= Festival International du Film Maritime, exploration et l'environnement =

The Festival International du Film Maritime, d'Exploration et d'Environnement is a film festival held annually in the Palais Neptune, Palais des Congrès, in Toulon, France.

The festival concentrates on exploration, the environment and knowledge of the sea and under the sea. It includes competitions for photographs and films. It was the first festival of its type and inspired others, notably the San Francisco Ocean Film Festival in the USA.

==Founder==
The festival was founded by Jacques-Henri Baixe, who began his career as a navy doctor. He practised underwater diving and later became a doctor specialising in diving medicine. He was also an avid collector of films: he created the Cinémathèque Mondiale de la Mer (World Film Library of the Sea).

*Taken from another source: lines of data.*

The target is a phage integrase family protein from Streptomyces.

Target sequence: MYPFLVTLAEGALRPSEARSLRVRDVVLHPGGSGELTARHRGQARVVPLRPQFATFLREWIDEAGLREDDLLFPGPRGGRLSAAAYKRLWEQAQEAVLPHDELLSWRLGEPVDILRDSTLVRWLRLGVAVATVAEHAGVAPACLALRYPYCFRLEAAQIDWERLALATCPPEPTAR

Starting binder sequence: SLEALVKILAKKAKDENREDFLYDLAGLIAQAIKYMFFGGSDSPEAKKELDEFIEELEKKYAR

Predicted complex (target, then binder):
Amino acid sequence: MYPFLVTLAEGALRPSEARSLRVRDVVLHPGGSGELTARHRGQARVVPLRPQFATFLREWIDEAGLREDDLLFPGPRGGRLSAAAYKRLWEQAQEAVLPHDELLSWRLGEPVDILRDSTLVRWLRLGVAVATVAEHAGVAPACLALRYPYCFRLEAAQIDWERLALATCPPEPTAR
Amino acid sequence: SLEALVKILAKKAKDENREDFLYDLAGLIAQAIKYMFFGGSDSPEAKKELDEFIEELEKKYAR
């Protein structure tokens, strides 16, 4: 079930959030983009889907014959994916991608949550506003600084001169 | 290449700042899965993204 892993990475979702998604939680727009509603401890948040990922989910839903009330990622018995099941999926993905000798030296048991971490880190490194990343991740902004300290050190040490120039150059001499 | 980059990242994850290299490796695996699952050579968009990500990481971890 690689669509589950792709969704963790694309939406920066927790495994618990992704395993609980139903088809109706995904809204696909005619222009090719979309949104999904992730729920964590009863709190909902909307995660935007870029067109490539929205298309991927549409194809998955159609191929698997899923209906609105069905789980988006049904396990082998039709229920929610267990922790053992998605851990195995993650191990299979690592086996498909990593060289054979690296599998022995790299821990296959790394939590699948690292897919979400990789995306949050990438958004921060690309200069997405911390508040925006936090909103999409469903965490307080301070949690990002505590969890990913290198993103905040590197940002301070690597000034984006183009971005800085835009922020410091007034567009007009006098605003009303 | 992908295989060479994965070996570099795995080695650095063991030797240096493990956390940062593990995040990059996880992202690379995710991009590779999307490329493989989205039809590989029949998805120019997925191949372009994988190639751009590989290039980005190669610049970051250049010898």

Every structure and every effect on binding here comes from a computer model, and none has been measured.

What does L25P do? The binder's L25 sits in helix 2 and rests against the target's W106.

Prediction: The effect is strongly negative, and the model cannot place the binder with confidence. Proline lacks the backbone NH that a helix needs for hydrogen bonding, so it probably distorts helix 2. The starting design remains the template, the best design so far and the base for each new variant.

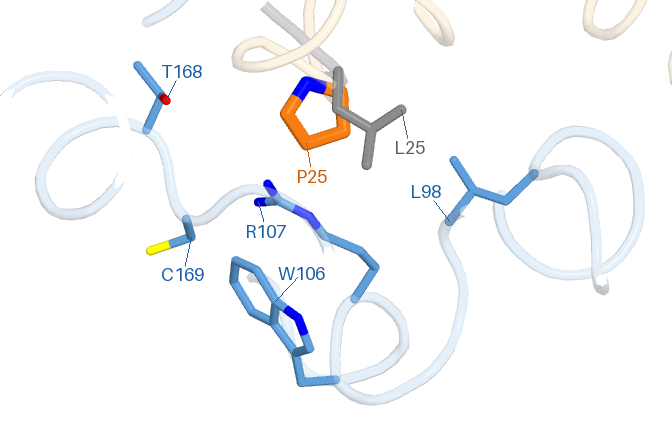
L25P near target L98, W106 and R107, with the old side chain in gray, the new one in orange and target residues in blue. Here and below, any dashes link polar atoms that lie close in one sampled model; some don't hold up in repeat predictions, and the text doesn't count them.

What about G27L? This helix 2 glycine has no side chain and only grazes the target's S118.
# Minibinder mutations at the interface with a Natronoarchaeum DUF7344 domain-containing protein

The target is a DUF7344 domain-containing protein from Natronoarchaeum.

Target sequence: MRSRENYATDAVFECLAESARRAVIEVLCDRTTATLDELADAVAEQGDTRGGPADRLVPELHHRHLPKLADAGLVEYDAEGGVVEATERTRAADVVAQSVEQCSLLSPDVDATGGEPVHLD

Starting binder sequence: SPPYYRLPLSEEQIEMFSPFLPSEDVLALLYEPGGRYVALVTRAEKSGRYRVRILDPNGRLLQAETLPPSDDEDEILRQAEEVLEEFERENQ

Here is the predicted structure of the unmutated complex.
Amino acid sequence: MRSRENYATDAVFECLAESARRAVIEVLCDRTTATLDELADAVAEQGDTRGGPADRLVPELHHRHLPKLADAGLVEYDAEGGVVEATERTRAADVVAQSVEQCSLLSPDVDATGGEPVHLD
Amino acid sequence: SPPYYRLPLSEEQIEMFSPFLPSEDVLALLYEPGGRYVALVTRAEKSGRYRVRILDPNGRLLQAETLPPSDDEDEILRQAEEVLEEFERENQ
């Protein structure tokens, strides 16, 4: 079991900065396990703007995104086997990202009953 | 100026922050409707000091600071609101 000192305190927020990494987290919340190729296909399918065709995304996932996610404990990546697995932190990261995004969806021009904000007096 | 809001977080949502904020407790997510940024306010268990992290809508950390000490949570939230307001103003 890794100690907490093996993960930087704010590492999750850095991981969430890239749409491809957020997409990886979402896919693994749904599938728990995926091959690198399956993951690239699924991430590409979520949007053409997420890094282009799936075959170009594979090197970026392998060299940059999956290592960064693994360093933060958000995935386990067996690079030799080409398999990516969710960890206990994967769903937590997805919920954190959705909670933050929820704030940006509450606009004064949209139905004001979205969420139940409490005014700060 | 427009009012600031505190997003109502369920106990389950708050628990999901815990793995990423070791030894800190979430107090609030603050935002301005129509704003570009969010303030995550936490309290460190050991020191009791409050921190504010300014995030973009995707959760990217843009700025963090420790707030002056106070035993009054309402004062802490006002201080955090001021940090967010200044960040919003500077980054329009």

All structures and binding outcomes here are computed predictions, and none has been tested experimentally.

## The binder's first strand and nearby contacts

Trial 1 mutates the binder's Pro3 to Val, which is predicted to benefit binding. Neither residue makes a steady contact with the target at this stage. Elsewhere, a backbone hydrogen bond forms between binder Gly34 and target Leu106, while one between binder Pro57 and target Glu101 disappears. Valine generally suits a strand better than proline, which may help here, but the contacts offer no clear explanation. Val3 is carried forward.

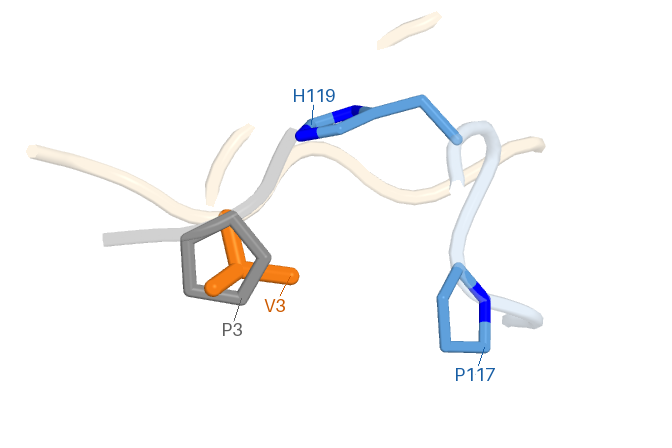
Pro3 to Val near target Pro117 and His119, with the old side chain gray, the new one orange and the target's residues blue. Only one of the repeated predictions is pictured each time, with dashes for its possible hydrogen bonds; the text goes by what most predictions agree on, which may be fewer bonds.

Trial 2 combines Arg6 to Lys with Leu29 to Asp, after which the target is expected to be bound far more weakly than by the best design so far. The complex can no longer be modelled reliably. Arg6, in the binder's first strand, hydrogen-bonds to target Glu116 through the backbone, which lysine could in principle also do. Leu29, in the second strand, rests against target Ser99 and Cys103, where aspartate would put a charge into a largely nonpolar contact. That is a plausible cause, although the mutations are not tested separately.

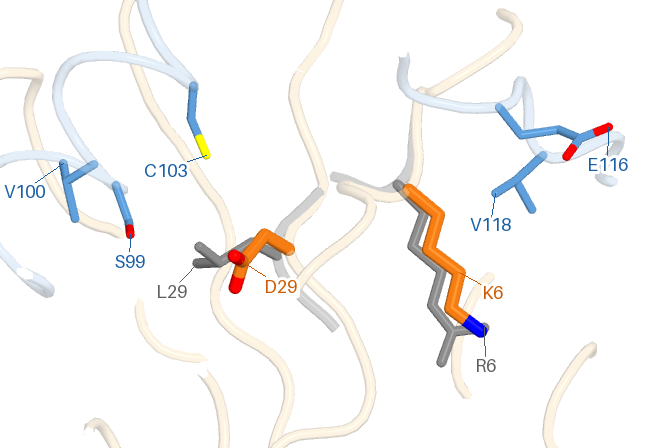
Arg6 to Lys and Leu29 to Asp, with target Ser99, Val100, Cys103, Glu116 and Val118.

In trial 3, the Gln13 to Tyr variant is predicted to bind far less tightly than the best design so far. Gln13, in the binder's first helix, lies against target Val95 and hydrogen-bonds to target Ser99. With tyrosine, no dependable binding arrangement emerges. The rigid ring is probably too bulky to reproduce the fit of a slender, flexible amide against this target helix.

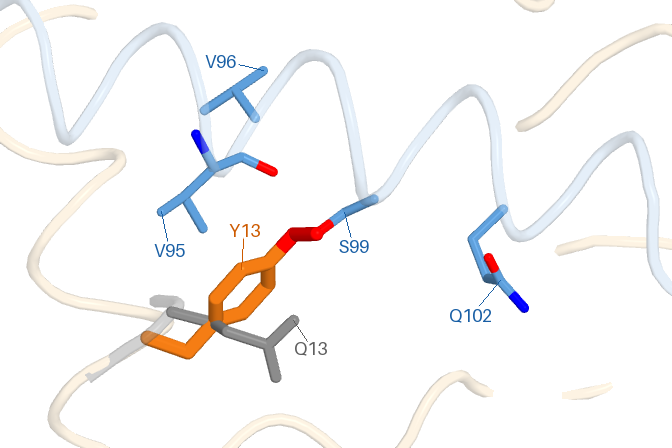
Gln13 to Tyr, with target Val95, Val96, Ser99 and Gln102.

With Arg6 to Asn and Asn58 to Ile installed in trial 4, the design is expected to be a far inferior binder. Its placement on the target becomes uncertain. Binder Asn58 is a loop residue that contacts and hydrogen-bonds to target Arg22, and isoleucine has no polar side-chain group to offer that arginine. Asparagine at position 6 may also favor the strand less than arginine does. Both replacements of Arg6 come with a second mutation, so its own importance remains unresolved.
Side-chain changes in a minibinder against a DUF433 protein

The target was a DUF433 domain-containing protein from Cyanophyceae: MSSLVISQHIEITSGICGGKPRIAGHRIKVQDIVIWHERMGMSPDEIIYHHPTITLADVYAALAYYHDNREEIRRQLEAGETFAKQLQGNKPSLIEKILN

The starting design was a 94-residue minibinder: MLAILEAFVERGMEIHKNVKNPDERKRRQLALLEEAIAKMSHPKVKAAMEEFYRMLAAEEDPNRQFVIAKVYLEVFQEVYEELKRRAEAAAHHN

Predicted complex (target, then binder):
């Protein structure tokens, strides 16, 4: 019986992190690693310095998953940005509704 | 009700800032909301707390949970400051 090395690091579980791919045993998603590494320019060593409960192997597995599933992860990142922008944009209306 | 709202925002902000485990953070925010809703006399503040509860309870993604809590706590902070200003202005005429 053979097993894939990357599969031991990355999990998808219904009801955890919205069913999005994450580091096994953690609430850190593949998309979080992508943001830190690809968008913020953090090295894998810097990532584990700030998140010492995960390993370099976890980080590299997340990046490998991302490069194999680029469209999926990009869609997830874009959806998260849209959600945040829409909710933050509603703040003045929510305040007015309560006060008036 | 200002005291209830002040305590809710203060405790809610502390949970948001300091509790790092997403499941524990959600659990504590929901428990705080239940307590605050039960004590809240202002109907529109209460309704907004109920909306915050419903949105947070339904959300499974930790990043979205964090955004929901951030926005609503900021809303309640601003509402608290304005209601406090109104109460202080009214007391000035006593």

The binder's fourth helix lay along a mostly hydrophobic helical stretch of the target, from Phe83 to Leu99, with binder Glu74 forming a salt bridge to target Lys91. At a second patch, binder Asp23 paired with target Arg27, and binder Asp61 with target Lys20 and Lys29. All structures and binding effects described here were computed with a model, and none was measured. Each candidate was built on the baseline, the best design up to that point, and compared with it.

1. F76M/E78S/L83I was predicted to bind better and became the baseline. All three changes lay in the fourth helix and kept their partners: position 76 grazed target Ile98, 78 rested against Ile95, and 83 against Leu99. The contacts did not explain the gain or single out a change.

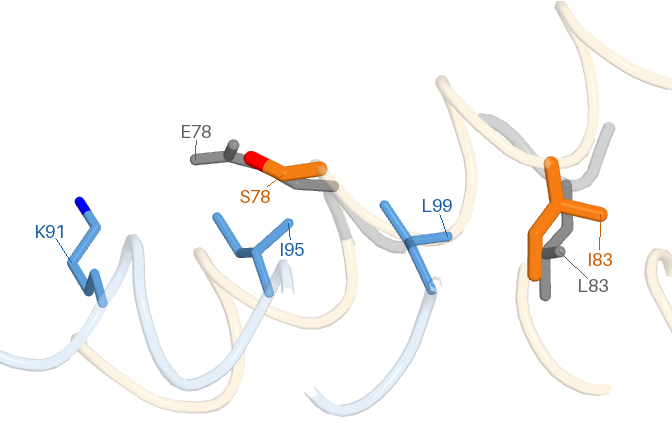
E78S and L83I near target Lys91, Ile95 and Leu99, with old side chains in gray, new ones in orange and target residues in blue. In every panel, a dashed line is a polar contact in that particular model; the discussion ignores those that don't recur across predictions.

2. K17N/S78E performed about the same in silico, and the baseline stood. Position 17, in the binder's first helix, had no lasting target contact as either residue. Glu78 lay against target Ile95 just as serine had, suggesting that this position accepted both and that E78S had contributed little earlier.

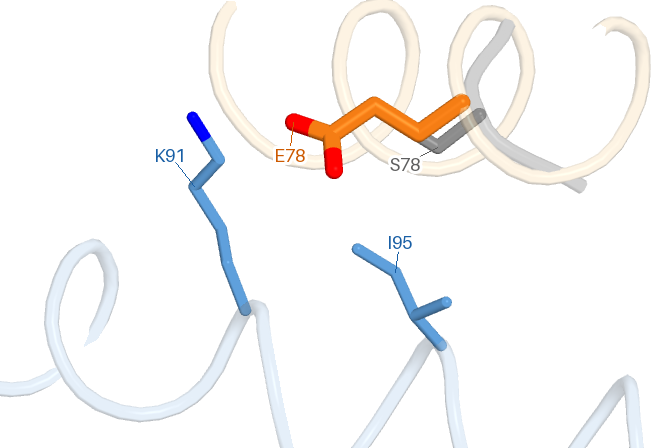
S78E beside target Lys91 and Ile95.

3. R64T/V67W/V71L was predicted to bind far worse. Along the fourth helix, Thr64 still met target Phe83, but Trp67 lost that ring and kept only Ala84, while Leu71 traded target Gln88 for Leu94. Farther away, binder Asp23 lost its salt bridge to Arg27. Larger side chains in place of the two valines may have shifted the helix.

He produced and directed films himself, as well as television broadcasts. He died in 2001.

==History==
The first Festival was held in 1954 in the Maison de la Chimie in Paris. The second Festival was held in San Diego in 1957. In subsequent years, it alternated between the Gaumont Palace Cinema in Toulon, the Salle Pleyel in Paris, Port Grimaud near St-Tropez, the Centre Culturel de Châteauvallon near Toulon, the Opéra Municipal de Toulon, and finally, since its construction in 1991, the Palais Neptune at the Palais des Congrès de Toulon.